The Practice Assessment: What You Need to Know

Answers to common member questions about the annual payment supporting the work of the APA Practice Organization

In addition to APA dues, members who are licensed practitioners pay the annual "Practice Assessment" that supports the work of the APA Practice Organization (APAPO). A companion organization to APA, the mission of APAPO to advance and protect the professional practice of psychology is supported by Practice Assessment monies.

This article provides answers to common questions from members about the Practice Assessment.

Why Is the Practice Assessment Needed?

The Practice Assessment provides vital resources to the APA Practice Organization, which actively promotes the professional interests of practicing psychologists in a wide variety of settings. APA is a 501(c)(3) tax-exempt organization under IRS rules. As a public charity, APA must operate for the good of the public in advancing charitable, educational, or scientific purposes. Providing for additional resources in order to confront persistent challenges and cultivate opportunities for practicing psychologists took a major step forward in 2001 with the advent of the APA Practice Organization. Created as a 501(c)(6) tax-exempt organization, APAPO is not subject to the same IRS restrictions as APA, and is able to engage in a broad range of advocacy in support of practicing psychologists, limited only by available resources.

Who Pays the Practice Assessment?

Licensed APA members who provide health or mental health services or supervise those who do pay the Practice Assessment, which supports the work of APA Practice Organization on behalf of professional psychology. The Practice Assessment is included in a separate section in the APA member dues statements. The base Practice Assessment amount is $140 for 2011, as noted on the APA dues statements. (Certain limited adjustments described below may apply.)

Can I Pay a Reduced Fee?

Several categories of members are able to claim an "adjustment" that results in a reduced Practice Assessment or no payment due.

For example, early career psychologists licensed for 12 months or less pay $25, while those licensed for 13 to 24 months pay $75.

Members engaged in the provision of health or mental health services or clinical supervision thereof for less than five hours per week pay a Practice Assessment of $85. This adjustment may apply, for example, to an early career psychologist raising a family or to a late-career psychologist winding down his or her practice.

Licensed psychologists who are not engaged in providing any health or mental health services (including supervising those who do provide those services) can elect to pay no Practice Assessment. Such psychologists claim an adjustment on their dues statement reflecting their non-practitioner work settings. These adjustments include: employed solely as an academic administrator or faculty member (e.g., dean, professor); employed solely in a non-health-related capacity by public or private organizations (e.g., research consultant, I/O consultant); employed solely in providing education-related services in an institutional setting. Finally, APA members who qualify for Full Life Status or reduced dues as a result of hardship pay no Practice Assessment.

The list of "Practice Assessment Adjustments" and corresponding payment due for each is included annually in the APA Dues Statement Instructions.

Why Isn't the Practice Assessment Part of My APA Dues?

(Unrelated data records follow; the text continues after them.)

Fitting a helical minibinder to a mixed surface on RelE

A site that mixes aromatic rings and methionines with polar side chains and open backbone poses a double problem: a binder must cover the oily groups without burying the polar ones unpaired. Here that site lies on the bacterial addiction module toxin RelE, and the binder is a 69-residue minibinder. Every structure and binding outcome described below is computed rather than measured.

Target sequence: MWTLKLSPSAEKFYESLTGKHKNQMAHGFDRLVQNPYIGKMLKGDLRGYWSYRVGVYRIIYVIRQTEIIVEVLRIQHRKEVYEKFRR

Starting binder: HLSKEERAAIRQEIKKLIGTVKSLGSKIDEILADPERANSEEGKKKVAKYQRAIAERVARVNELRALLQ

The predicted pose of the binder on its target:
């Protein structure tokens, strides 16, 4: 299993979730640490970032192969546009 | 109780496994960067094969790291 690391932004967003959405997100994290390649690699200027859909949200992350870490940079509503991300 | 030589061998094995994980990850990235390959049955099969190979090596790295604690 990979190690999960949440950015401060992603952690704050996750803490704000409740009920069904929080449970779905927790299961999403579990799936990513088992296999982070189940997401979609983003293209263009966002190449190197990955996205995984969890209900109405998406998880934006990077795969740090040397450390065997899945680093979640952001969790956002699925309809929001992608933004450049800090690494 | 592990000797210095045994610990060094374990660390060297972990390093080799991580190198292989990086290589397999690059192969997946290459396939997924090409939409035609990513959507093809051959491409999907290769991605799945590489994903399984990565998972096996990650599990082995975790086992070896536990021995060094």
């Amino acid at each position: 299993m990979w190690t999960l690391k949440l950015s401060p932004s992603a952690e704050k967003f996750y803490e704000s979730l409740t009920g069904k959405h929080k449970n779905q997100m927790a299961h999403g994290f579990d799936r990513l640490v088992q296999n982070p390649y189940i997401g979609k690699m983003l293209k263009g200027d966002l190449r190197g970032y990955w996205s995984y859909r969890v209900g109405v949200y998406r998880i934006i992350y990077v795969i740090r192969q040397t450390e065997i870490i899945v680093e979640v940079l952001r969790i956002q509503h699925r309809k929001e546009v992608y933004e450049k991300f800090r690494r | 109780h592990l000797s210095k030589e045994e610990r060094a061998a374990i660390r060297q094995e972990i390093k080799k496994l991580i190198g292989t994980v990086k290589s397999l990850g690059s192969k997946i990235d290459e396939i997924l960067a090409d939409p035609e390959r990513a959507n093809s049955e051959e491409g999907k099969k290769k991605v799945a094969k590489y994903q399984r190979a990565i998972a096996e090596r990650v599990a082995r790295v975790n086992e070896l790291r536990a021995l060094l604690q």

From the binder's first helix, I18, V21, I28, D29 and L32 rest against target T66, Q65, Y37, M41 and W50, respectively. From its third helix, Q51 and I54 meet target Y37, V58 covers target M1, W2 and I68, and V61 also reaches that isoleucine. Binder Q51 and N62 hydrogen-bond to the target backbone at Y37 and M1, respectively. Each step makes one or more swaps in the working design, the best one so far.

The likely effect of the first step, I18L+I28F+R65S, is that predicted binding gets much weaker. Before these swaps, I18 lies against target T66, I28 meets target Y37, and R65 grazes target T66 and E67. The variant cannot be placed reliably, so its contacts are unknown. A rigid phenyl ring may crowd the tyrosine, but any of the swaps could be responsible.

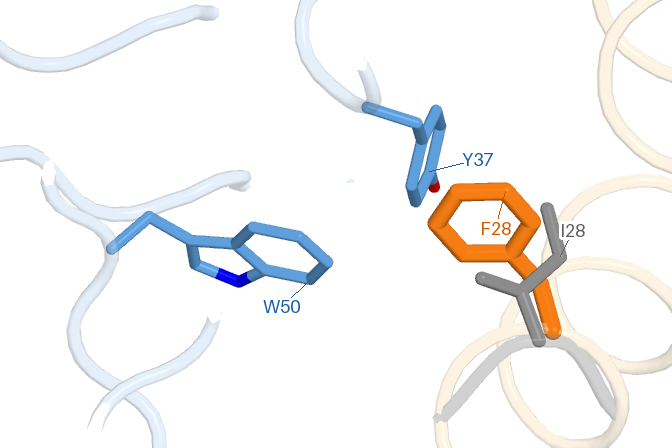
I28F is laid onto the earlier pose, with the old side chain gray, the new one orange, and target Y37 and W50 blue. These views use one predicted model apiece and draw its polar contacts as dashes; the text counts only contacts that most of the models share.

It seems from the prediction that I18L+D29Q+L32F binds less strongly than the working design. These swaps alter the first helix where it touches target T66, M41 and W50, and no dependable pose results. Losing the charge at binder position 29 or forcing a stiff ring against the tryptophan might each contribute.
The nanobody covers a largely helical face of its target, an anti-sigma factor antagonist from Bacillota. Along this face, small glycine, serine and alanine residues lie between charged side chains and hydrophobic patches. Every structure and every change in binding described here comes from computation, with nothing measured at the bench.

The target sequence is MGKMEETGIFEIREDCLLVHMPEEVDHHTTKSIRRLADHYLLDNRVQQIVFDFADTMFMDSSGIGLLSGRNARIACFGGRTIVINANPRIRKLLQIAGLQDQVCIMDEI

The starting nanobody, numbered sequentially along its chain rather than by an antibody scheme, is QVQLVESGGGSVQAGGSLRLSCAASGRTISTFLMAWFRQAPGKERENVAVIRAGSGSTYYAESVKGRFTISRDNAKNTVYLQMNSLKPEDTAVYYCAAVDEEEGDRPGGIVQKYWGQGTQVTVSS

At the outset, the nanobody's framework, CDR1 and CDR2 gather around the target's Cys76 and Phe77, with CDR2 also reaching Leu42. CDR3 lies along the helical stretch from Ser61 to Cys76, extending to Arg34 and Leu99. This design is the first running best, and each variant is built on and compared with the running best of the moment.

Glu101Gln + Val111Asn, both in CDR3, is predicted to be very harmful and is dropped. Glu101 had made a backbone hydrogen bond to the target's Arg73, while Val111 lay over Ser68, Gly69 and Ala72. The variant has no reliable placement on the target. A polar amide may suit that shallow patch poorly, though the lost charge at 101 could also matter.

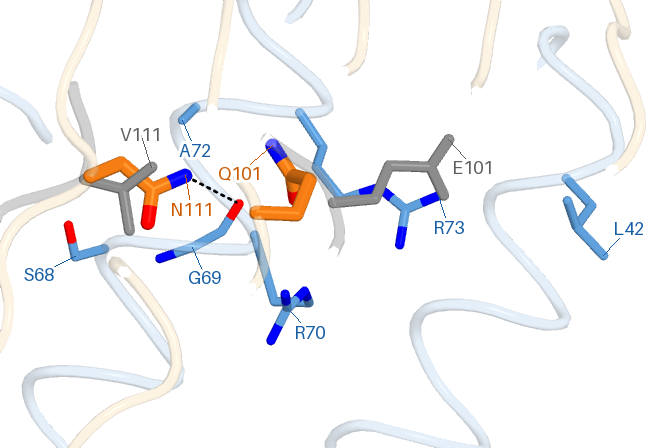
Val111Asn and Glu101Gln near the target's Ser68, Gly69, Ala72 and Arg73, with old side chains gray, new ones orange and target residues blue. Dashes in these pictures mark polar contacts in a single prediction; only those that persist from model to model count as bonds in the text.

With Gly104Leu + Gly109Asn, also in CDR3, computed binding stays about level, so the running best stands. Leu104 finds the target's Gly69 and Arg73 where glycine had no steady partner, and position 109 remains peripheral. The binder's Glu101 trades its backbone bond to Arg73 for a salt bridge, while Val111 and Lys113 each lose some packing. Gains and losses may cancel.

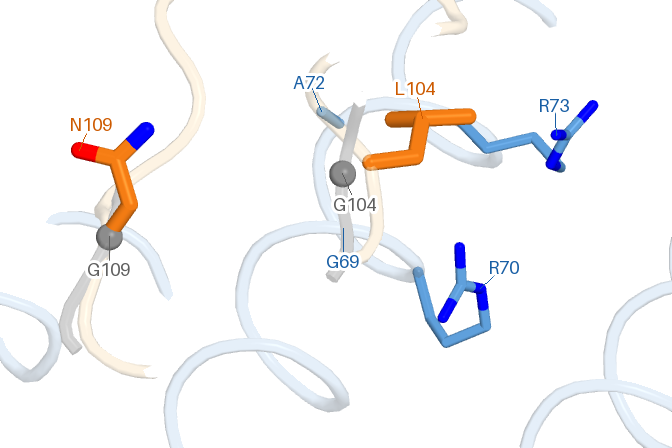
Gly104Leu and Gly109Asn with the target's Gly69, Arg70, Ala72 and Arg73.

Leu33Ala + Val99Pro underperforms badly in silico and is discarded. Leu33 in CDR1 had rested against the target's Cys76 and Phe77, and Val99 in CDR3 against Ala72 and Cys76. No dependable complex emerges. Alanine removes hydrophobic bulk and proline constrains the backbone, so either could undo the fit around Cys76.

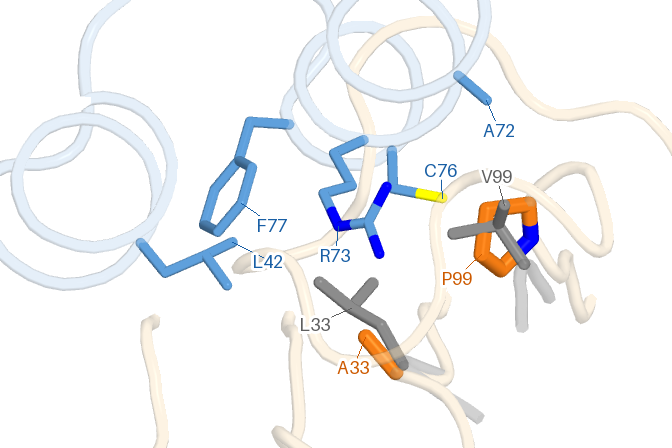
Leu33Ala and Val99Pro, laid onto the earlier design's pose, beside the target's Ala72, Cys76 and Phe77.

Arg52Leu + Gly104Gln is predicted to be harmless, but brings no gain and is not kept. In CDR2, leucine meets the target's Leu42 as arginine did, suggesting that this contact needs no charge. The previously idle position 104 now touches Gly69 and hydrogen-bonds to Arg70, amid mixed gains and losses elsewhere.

As noted earlier, Practice Assessment monies support the work of the APA Practice Organization, a legally separate entity with a different IRS status than APA. As a result, Practice Assessment payments are not part of your APA membership dues, although they are billed on your APA dues statement.

The APA Practice Organization is housed administratively in the Practice Directorate, which also provides services for the 501(c)(3) APA on behalf of practicing psychologists and consumers of psychological services.